* _Task prompt_:
For the listing below, report all lines that hold the word "structures".

* _Information supplied_:
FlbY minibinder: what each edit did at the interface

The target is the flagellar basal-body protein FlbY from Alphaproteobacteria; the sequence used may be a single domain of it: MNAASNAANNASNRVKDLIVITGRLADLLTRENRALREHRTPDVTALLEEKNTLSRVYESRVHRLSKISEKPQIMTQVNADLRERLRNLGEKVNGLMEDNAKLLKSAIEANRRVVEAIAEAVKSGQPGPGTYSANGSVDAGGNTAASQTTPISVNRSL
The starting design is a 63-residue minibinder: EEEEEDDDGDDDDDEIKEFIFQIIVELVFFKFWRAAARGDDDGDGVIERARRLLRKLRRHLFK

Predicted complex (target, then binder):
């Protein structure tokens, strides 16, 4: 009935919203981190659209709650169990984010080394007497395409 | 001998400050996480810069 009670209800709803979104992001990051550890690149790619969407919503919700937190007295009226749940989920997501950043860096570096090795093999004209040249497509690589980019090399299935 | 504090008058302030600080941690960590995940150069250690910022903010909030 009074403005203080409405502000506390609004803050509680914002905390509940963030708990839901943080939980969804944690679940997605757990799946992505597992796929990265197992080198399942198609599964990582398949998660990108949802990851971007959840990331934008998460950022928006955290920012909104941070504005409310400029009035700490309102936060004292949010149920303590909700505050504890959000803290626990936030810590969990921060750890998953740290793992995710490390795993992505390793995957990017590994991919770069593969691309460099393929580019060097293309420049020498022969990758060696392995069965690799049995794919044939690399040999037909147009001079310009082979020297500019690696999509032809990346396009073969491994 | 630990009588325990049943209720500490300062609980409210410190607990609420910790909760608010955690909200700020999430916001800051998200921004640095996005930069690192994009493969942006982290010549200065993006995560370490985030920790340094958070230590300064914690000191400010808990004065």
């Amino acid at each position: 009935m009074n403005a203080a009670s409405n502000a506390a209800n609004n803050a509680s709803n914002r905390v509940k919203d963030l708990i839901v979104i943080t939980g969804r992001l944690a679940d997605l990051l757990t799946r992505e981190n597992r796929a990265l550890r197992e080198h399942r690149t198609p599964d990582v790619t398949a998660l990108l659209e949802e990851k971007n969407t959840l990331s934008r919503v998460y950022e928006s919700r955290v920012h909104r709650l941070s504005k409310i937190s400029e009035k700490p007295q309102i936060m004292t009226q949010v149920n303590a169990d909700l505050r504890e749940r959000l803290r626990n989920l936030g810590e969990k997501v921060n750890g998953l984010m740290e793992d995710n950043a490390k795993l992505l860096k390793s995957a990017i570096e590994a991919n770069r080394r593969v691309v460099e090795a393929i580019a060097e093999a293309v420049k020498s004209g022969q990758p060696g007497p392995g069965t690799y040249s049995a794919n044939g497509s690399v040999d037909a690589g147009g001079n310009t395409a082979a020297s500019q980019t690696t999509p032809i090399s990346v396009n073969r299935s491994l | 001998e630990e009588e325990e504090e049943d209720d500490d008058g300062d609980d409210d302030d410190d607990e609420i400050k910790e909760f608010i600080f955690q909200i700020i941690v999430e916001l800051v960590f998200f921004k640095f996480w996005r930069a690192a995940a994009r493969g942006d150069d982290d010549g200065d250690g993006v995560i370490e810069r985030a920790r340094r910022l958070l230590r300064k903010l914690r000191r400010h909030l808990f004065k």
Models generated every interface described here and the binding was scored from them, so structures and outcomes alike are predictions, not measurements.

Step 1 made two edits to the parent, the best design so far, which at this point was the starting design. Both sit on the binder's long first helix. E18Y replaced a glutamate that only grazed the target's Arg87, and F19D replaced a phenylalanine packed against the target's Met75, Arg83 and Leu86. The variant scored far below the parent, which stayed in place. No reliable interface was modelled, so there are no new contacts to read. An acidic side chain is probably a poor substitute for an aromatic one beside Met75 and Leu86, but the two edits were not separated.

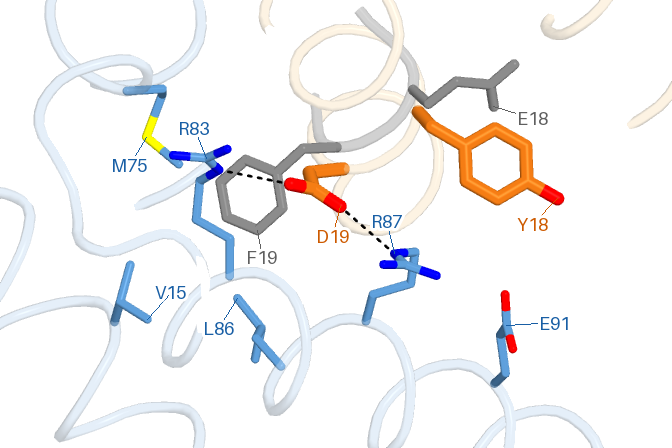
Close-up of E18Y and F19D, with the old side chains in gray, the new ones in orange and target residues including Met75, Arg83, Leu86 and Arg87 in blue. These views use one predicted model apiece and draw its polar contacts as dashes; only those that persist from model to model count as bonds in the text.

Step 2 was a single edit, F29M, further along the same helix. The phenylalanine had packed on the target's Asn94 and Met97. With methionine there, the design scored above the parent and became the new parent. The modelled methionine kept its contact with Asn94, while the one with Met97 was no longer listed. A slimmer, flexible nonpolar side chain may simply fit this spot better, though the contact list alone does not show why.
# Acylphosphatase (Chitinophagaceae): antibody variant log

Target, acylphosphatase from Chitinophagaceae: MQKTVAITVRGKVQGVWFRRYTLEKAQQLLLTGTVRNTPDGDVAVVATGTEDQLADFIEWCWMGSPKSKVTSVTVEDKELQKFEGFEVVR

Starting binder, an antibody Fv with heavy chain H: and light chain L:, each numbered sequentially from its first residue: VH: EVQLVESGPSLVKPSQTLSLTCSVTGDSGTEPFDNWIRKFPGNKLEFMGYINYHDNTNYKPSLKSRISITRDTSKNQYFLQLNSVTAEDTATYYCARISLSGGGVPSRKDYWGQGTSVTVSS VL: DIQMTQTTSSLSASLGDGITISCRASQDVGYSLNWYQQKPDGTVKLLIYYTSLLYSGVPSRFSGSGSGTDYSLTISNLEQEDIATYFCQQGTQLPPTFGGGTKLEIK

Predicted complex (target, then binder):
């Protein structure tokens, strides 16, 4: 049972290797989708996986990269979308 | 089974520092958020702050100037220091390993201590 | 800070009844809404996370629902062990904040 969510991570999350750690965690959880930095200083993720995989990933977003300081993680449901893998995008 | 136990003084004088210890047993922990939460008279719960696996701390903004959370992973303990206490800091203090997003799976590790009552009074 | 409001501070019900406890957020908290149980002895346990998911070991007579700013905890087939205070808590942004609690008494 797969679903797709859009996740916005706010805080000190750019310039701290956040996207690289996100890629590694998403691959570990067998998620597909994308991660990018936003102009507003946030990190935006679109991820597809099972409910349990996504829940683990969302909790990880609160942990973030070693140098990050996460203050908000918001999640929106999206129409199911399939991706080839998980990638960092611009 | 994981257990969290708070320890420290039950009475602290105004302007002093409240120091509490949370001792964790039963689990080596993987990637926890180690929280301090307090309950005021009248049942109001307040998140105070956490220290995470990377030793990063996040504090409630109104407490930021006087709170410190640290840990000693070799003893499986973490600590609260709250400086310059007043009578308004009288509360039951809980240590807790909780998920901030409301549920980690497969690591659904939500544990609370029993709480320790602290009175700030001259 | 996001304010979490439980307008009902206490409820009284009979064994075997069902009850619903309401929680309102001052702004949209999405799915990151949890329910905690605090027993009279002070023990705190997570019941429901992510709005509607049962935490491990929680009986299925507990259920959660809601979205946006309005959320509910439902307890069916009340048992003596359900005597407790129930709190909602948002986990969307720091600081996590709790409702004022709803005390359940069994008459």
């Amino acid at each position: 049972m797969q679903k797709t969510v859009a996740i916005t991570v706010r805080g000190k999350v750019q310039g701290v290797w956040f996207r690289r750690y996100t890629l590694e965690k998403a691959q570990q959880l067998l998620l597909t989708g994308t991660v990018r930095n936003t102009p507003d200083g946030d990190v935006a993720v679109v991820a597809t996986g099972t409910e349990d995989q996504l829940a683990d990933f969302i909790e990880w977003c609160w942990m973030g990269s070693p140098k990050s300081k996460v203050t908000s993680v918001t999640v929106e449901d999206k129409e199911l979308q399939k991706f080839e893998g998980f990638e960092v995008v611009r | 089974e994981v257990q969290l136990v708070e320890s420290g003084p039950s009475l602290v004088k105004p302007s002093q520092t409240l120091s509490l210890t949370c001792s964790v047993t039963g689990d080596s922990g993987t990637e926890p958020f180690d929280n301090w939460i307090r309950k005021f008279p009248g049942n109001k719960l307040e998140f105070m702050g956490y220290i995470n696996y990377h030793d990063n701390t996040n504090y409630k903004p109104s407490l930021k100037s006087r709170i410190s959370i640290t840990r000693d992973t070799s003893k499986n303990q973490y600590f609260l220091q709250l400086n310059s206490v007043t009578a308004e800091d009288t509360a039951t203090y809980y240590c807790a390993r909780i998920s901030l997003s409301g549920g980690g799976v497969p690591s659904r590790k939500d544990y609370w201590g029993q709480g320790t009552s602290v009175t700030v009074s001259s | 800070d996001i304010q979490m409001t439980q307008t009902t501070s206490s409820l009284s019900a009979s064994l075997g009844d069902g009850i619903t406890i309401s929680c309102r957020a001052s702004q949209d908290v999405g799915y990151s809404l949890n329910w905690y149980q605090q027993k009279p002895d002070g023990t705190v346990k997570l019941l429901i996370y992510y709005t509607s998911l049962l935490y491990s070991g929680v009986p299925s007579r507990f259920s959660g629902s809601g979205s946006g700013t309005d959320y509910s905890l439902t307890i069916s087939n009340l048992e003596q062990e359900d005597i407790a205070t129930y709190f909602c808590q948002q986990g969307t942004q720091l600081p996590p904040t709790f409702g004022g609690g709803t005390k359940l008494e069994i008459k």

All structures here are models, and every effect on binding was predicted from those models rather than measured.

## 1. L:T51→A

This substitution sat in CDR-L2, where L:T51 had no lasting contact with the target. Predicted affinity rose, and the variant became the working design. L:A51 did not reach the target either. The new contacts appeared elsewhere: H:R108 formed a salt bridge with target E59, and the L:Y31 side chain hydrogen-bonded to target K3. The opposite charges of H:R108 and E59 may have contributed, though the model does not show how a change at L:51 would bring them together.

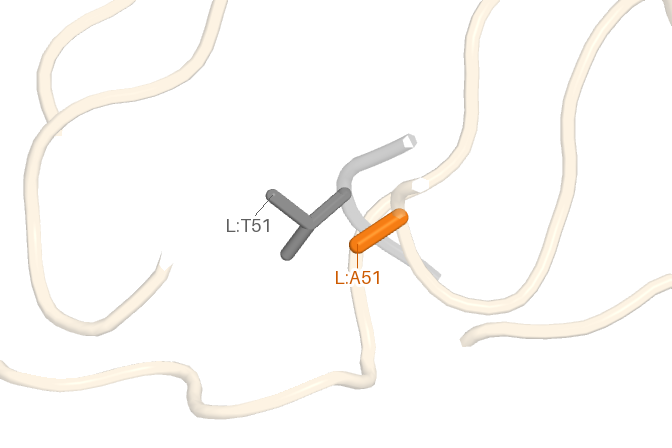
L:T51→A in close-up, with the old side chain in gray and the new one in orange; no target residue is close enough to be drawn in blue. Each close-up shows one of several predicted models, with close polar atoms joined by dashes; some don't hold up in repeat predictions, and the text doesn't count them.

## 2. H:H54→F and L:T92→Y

* _Expected output_:
Models generated every interface described here and the binding was scored from them, so structures and outcomes alike are predictions, not measurements.
All structures here are models, and every effect on binding was predicted from those models rather than measured.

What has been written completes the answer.